Records to use >>
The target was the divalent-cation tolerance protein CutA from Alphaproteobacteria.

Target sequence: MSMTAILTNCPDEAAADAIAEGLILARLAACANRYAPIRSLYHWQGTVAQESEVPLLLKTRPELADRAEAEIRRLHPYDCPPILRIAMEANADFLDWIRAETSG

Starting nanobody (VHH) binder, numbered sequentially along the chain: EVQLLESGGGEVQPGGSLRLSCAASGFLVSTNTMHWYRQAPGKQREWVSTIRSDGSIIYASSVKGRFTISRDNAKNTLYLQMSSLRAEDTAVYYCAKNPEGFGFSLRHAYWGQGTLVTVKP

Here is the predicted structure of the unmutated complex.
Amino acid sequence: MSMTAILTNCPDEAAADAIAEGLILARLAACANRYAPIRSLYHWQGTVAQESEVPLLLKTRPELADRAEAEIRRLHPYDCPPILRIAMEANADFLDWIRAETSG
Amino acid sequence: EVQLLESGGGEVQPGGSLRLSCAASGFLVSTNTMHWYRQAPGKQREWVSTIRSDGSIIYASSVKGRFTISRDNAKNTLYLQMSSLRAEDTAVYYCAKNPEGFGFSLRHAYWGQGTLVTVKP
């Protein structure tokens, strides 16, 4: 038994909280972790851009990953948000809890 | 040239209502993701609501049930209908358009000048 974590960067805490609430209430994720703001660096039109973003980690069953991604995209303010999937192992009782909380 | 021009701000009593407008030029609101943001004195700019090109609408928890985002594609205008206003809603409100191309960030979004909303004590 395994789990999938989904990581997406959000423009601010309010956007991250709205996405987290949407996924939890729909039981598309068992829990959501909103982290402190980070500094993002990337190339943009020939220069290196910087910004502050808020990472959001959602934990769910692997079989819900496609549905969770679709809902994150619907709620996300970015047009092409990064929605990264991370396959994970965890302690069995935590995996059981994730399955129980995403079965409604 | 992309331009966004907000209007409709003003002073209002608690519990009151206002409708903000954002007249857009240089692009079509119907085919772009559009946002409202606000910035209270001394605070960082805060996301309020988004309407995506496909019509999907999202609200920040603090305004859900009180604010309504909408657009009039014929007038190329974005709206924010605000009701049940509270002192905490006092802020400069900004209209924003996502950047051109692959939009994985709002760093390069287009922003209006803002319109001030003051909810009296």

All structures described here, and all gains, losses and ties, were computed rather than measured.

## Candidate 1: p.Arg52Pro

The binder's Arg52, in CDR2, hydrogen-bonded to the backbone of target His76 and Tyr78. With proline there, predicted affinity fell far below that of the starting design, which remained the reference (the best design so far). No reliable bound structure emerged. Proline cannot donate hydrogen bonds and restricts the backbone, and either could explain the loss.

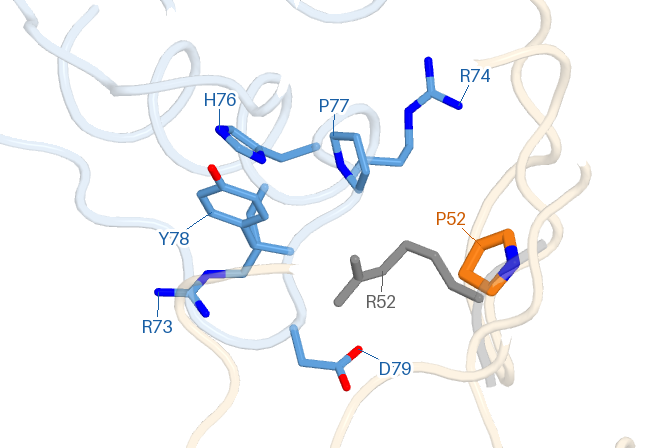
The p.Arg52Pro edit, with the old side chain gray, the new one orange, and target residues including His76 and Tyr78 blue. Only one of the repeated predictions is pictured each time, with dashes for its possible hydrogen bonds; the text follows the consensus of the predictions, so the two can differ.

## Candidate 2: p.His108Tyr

Problem >> Which lines above hold the string "acid"? Please copy all of them.

Reply to the exercise >>
Amino acid sequence: MSMTAILTNCPDEAAADAIAEGLILARLAACANRYAPIRSLYHWQGTVAQESEVPLLLKTRPELADRAEAEIRRLHPYDCPPILRIAMEANADFLDWIRAETSG
Amino acid sequence: EVQLLESGGGEVQPGGSLRLSCAASGFLVSTNTMHWYRQAPGKQREWVSTIRSDGSIIYASSVKGRFTISRDNAKNTLYLQMSSLRAEDTAVYYCAKNPEGFGFSLRHAYWGQGTLVTVKP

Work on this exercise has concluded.